Dataset excerpts:
#####

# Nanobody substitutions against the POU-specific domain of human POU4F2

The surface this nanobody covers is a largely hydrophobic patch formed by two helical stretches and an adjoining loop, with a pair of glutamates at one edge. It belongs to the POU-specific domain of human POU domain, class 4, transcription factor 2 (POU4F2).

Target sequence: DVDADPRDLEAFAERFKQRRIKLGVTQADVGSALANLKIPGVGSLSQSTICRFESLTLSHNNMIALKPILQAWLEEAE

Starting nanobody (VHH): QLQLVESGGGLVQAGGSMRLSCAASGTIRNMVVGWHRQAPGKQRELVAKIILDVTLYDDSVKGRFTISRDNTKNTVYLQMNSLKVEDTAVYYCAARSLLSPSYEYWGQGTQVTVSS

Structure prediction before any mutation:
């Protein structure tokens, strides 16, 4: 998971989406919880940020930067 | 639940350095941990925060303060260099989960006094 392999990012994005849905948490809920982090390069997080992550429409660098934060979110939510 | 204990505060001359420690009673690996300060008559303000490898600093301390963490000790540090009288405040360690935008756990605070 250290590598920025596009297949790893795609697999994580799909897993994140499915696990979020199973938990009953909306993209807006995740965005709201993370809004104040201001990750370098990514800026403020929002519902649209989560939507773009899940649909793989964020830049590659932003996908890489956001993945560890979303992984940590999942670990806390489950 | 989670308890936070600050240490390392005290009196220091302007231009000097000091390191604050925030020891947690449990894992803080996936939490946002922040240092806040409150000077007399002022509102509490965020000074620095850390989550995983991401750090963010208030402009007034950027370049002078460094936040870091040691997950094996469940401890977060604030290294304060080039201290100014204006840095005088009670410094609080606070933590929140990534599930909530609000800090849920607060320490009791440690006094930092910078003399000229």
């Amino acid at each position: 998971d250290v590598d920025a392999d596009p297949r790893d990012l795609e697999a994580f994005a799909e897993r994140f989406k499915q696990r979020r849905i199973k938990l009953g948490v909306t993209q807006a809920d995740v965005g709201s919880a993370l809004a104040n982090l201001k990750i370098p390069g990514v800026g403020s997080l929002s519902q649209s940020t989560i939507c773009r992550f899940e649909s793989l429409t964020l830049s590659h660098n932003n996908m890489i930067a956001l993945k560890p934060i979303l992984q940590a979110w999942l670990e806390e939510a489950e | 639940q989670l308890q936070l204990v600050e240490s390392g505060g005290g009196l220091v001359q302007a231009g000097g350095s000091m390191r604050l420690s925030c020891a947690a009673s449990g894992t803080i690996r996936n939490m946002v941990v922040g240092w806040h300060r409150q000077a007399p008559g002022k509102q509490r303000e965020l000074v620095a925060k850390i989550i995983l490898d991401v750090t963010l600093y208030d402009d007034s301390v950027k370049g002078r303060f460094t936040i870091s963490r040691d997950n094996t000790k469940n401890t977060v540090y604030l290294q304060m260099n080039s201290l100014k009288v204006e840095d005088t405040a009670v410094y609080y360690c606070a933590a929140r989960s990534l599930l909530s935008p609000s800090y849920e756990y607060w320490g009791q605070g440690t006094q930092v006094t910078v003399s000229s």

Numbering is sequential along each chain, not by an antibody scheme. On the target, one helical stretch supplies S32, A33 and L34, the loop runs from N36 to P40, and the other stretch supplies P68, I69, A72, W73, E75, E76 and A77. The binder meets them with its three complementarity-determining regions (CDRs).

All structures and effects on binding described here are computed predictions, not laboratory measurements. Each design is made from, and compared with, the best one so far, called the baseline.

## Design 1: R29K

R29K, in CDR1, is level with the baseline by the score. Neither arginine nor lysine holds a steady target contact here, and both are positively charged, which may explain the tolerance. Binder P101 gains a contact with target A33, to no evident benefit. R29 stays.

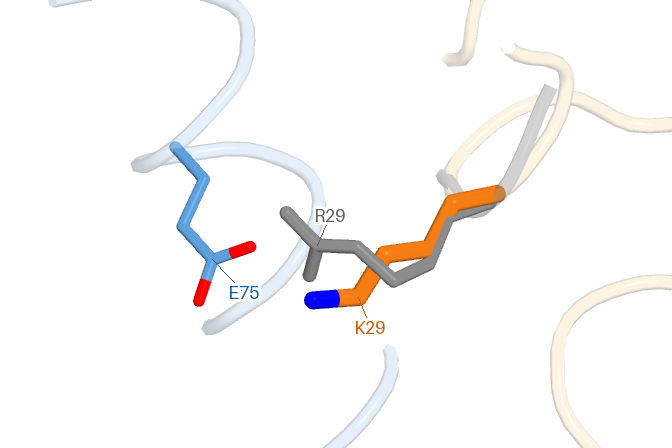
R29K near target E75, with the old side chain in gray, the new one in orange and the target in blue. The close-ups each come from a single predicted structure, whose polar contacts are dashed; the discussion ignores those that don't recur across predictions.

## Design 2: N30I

#####

Task statement: Copy the entries above faithfully and omit every image.

Solution:
# Nanobody substitutions against the POU-specific domain of human POU4F2

The surface this nanobody covers is a largely hydrophobic patch formed by two helical stretches and an adjoining loop, with a pair of glutamates at one edge. It belongs to the POU-specific domain of human POU domain, class 4, transcription factor 2 (POU4F2).

Target sequence: DVDADPRDLEAFAERFKQRRIKLGVTQADVGSALANLKIPGVGSLSQSTICRFESLTLSHNNMIALKPILQAWLEEAE

Starting nanobody (VHH): QLQLVESGGGLVQAGGSMRLSCAASGTIRNMVVGWHRQAPGKQRELVAKIILDVTLYDDSVKGRFTISRDNTKNTVYLQMNSLKVEDTAVYYCAARSLLSPSYEYWGQGTQVTVSS

Structure prediction before any mutation:
């Protein structure tokens, strides 16, 4: 998971989406919880940020930067 | 639940350095941990925060303060260099989960006094 392999990012994005849905948490809920982090390069997080992550429409660098934060979110939510 | 204990505060001359420690009673690996300060008559303000490898600093301390963490000790540090009288405040360690935008756990605070 250290590598920025596009297949790893795609697999994580799909897993994140499915696990979020199973938990009953909306993209807006995740965005709201993370809004104040201001990750370098990514800026403020929002519902649209989560939507773009899940649909793989964020830049590659932003996908890489956001993945560890979303992984940590999942670990806390489950 | 989670308890936070600050240490390392005290009196220091302007231009000097000091390191604050925030020891947690449990894992803080996936939490946002922040240092806040409150000077007399002022509102509490965020000074620095850390989550995983991401750090963010208030402009007034950027370049002078460094936040870091040691997950094996469940401890977060604030290294304060080039201290100014204006840095005088009670410094609080606070933590929140990534599930909530609000800090849920607060320490009791440690006094930092910078003399000229």
């Amino acid at each position: 998971d250290v590598d920025a392999d596009p297949r790893d990012l795609e697999a994580f994005a799909e897993r994140f989406k499915q696990r979020r849905i199973k938990l009953g948490v909306t993209q807006a809920d995740v965005g709201s919880a993370l809004a104040n982090l201001k990750i370098p390069g990514v800026g403020s997080l929002s519902q649209s940020t989560i939507c773009r992550f899940e649909s793989l429409t964020l830049s590659h660098n932003n996908m890489i930067a956001l993945k560890p934060i979303l992984q940590a979110w999942l670990e806390e939510a489950e | 639940q989670l308890q936070l204990v600050e240490s390392g505060g005290g009196l220091v001359q302007a231009g000097g350095s000091m390191r604050l420690s925030c020891a947690a009673s449990g894992t803080i690996r996936n939490m946002v941990v922040g240092w806040h300060r409150q000077a007399p008559g002022k509102q509490r303000e965020l000074v620095a925060k850390i989550i995983l490898d991401v750090t963010l600093y208030d402009d007034s301390v950027k370049g002078r303060f460094t936040i870091s963490r040691d997950n094996t000790k469940n401890t977060v540090y604030l290294q304060m260099n080039s201290l100014k009288v204006e840095d005088t405040a009670v410094y609080y360690c606070a933590a929140r989960s990534l599930l909530s935008p609000s800090y849920e756990y607060w320490g009791q605070g440690t006094q930092v006094t910078v003399s000229s």

Numbering is sequential along each chain, not by an antibody scheme. On the target, one helical stretch supplies S32, A33 and L34, the loop runs from N36 to P40, and the other stretch supplies P68, I69, A72, W73, E75, E76 and A77. The binder meets them with its three complementarity-determining regions (CDRs).

All structures and effects on binding described here are computed predictions, not laboratory measurements. Each design is made from, and compared with, the best one so far, called the baseline.

## Design 1: R29K

R29K, in CDR1, is level with the baseline by the score. Neither arginine nor lysine holds a steady target contact here, and both are positively charged, which may explain the tolerance. Binder P101 gains a contact with target A33, to no evident benefit. R29 stays.

R29K near target E75, with the old side chain in gray, the new one in orange and the target in blue. The close-ups each come from a single predicted structure, whose polar contacts are dashed; the discussion ignores those that don't recur across predictions.

## Design 2: N30I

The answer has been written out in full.